TASK DESCRIPTION. In the records below, reproduce exactly the lines from the one containing "LC Y31G facing K23, Q76 and E80." through the one containing "Trial 7 was", both included, and omit the pictures.

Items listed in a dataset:
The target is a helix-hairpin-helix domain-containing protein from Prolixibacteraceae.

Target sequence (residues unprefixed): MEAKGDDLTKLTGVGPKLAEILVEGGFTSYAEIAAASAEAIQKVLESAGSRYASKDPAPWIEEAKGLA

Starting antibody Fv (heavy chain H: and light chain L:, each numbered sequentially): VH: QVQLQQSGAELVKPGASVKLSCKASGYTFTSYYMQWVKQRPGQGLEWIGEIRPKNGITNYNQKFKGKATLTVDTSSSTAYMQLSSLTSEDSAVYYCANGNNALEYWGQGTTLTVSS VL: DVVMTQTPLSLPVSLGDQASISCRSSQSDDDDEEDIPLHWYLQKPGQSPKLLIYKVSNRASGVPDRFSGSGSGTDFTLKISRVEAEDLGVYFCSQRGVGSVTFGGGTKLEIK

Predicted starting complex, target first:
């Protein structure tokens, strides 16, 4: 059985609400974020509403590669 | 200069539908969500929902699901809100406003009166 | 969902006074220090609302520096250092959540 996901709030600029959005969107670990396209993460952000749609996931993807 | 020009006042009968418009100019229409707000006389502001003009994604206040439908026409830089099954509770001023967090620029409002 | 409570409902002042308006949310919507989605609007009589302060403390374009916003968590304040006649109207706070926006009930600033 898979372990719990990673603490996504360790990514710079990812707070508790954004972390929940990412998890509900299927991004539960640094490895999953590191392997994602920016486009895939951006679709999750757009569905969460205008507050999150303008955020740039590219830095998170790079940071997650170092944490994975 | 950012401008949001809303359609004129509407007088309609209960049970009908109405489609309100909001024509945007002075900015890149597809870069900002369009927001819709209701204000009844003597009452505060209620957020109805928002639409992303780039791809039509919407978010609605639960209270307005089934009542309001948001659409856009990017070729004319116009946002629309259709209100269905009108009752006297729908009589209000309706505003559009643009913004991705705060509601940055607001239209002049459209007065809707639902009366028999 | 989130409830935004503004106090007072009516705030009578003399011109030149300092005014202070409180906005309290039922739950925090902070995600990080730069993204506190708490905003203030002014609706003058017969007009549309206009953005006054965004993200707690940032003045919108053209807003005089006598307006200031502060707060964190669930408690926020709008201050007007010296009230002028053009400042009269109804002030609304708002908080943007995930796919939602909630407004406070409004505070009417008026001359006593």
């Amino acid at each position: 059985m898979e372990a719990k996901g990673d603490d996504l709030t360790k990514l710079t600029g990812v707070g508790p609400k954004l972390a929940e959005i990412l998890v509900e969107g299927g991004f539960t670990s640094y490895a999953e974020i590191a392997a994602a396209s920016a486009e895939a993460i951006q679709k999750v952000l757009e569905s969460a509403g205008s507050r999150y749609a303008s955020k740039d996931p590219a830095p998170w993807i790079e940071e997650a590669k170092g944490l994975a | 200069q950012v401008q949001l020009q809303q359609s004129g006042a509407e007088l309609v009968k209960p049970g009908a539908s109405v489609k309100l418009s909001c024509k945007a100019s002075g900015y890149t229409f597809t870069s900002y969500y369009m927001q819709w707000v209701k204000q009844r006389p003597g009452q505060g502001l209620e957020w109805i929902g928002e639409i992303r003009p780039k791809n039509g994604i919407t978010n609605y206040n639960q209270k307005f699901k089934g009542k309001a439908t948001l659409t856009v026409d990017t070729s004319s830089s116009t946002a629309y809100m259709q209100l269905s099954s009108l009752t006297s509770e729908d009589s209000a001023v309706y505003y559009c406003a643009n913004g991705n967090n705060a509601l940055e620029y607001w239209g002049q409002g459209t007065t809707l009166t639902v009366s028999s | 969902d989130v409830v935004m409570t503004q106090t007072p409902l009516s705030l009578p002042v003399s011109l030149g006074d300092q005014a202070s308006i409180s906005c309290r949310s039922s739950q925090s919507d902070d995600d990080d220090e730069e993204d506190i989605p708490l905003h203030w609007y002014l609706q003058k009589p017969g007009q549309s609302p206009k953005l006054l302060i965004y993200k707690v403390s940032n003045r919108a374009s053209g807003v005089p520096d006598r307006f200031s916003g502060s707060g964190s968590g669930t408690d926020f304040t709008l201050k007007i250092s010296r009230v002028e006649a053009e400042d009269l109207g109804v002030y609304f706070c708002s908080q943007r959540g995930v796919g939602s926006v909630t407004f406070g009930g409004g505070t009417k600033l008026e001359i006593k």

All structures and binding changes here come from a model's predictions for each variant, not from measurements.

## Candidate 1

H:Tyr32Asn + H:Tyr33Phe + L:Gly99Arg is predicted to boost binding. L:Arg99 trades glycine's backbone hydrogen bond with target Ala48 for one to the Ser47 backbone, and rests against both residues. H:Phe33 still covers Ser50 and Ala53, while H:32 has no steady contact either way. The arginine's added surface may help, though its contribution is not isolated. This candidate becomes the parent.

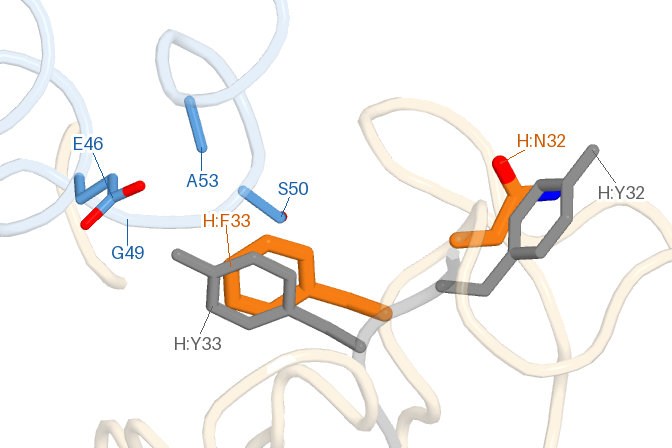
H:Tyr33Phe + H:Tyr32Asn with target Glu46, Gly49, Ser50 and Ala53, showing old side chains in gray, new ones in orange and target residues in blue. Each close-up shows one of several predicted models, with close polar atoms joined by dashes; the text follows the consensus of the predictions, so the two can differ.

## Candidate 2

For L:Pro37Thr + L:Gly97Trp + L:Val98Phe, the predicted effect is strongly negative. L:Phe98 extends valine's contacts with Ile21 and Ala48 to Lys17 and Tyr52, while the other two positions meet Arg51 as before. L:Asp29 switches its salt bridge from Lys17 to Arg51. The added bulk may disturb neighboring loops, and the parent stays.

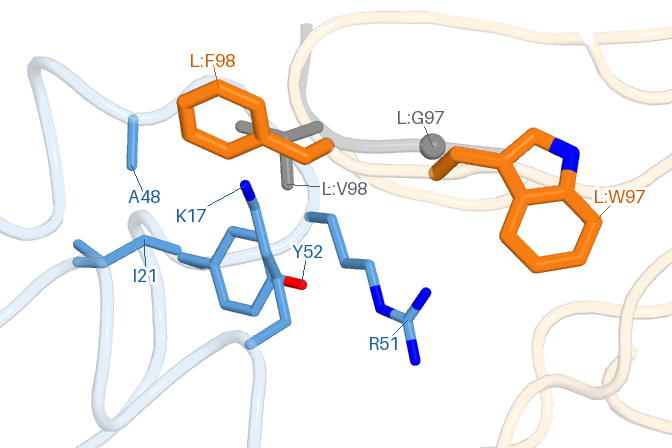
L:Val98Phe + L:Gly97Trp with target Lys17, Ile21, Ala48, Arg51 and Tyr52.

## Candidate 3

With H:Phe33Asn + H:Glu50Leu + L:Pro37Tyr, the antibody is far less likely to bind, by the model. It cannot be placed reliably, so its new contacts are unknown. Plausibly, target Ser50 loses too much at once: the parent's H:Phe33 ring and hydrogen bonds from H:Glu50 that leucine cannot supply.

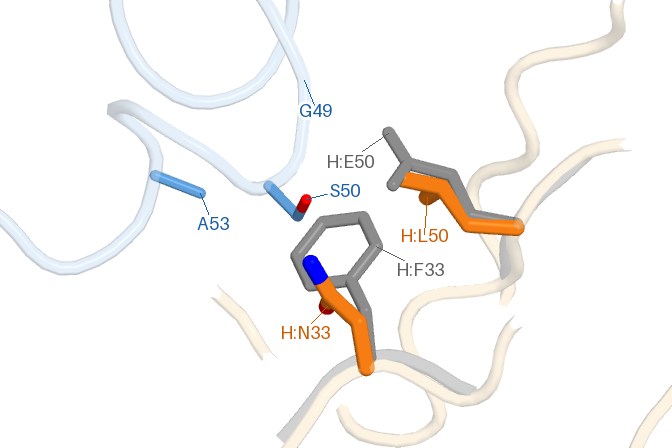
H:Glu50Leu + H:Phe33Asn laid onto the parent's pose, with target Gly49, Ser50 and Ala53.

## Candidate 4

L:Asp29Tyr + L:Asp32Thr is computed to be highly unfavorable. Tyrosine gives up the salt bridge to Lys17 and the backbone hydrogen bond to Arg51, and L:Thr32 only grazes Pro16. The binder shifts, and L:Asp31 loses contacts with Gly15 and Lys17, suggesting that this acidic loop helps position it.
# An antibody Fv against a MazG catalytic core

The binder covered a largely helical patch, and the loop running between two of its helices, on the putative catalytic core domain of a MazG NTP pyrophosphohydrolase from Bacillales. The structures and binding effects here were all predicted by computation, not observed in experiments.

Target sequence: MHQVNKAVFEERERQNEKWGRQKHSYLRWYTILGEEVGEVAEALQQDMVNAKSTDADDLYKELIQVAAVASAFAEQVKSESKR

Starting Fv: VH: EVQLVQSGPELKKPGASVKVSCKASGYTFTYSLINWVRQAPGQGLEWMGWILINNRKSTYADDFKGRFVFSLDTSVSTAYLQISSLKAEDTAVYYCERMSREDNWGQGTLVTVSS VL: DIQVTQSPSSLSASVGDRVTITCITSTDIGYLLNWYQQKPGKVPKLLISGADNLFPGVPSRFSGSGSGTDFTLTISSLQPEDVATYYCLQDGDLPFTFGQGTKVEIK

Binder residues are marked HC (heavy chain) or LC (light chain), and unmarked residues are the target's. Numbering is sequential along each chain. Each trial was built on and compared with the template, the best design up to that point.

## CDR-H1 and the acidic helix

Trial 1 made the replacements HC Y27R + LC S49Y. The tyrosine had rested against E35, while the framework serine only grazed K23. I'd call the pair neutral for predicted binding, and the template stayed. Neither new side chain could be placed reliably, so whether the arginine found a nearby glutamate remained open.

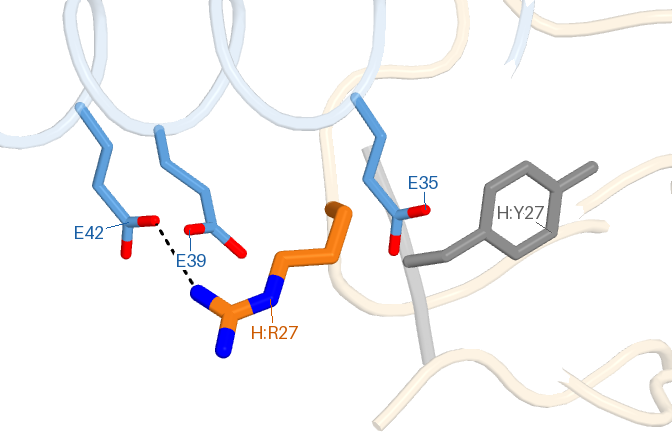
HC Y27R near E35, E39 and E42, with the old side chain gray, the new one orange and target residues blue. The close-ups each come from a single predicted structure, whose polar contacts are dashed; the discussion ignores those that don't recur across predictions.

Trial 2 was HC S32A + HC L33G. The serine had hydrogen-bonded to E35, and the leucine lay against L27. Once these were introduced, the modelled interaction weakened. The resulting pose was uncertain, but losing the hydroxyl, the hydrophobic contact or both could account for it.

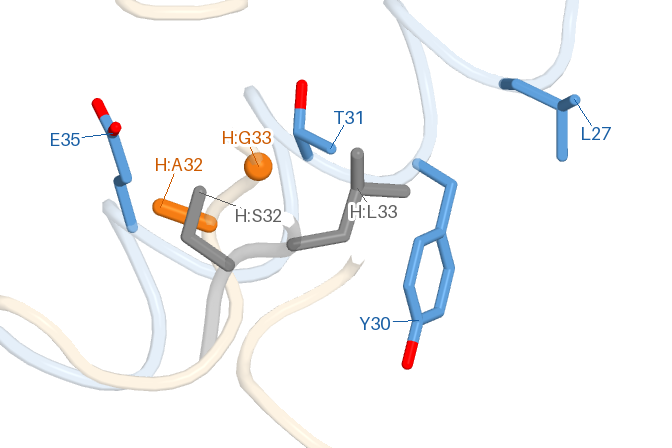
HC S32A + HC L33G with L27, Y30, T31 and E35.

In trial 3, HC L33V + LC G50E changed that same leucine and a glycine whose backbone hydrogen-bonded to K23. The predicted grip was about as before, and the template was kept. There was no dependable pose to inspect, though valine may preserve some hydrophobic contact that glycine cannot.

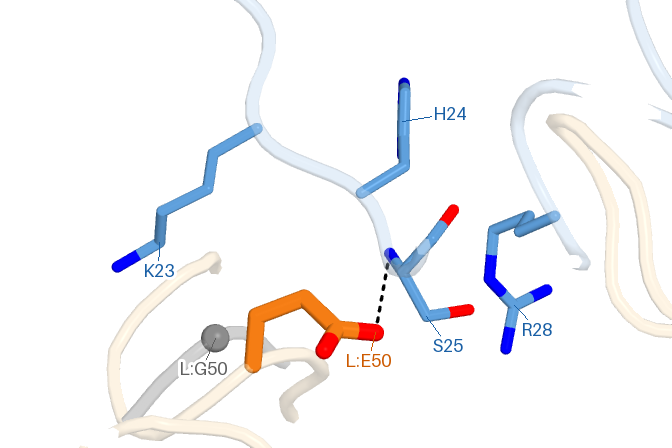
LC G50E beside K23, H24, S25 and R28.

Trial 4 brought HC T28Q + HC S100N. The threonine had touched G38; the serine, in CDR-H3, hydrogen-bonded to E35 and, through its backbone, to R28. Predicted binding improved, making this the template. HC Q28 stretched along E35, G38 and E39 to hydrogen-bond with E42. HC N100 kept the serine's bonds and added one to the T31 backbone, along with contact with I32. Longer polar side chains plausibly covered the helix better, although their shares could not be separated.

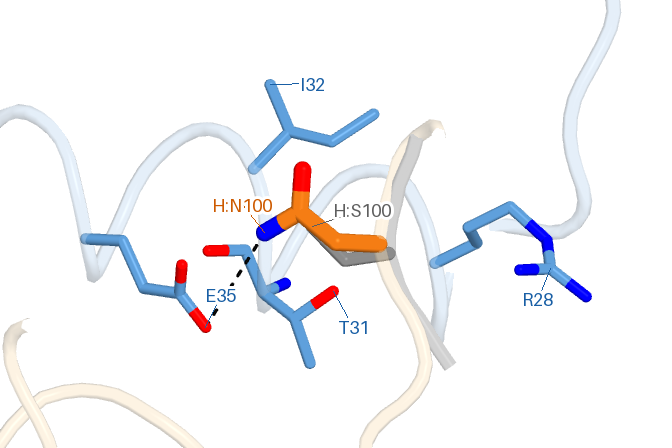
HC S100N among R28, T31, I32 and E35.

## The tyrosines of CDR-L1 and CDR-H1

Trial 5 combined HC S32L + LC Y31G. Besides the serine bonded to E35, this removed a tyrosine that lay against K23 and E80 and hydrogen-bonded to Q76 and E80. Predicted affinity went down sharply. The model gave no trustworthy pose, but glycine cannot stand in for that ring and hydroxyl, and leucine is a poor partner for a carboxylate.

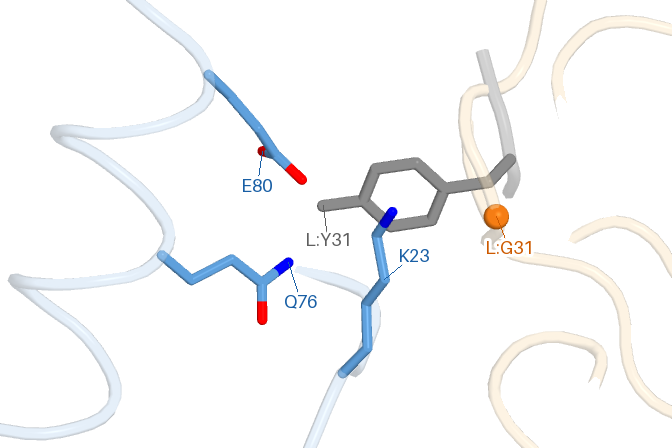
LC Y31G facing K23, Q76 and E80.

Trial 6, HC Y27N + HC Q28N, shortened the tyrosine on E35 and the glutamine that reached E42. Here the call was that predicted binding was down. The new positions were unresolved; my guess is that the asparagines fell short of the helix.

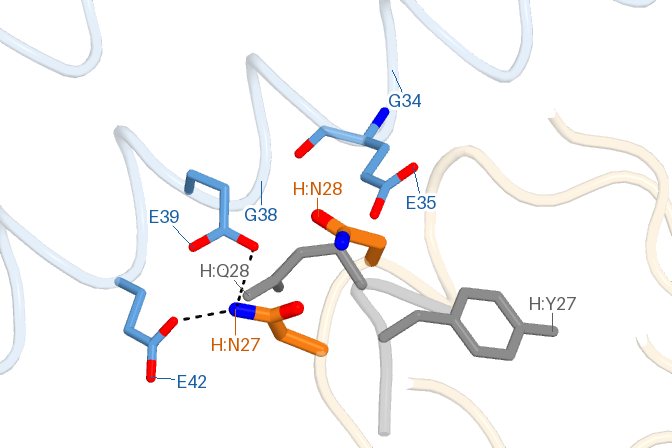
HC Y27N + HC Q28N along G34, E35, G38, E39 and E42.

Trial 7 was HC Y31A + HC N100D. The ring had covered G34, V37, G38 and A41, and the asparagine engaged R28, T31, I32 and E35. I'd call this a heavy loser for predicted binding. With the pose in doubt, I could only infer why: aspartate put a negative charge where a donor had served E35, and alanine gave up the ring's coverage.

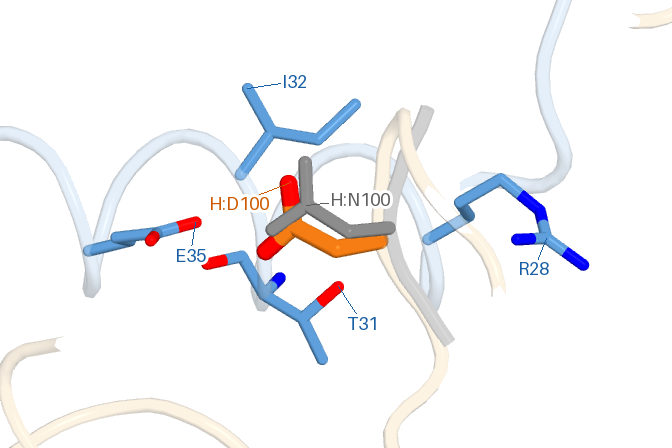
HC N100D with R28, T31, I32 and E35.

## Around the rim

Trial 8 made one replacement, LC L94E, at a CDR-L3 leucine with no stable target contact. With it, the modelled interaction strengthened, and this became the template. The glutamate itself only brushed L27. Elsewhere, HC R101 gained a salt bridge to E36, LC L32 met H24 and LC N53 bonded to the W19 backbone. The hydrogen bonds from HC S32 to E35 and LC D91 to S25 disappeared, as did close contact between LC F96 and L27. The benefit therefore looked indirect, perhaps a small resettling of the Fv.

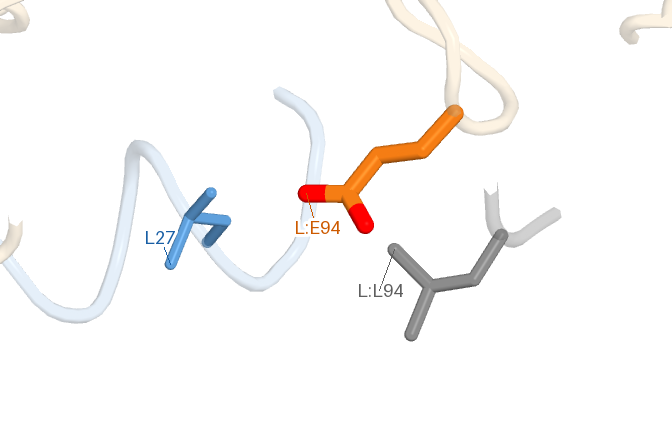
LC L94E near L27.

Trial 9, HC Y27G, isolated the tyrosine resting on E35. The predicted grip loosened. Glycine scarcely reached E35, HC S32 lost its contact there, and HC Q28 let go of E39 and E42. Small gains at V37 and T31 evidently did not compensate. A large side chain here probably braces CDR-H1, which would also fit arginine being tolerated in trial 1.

ANSWER SPACE.
LC Y31G facing K23, Q76 and E80.

Trial 6, HC Y27N + HC Q28N, shortened the tyrosine on E35 and the glutamine that reached E42. Here the call was that predicted binding was down. The new positions were unresolved; my guess is that the asparagines fell short of the helix.

HC Y27N + HC Q28N along G34, E35, G38, E39 and E42.

Trial 7 was HC Y31A + HC N100D. The ring had covered G34, V37, G38 and A41, and the asparagine engaged R28, T31, I32 and E35. I'd call this a heavy loser for predicted binding. With the pose in doubt, I could only infer why: aspartate put a negative charge where a donor had served E35, and alanine gave up the ring's coverage.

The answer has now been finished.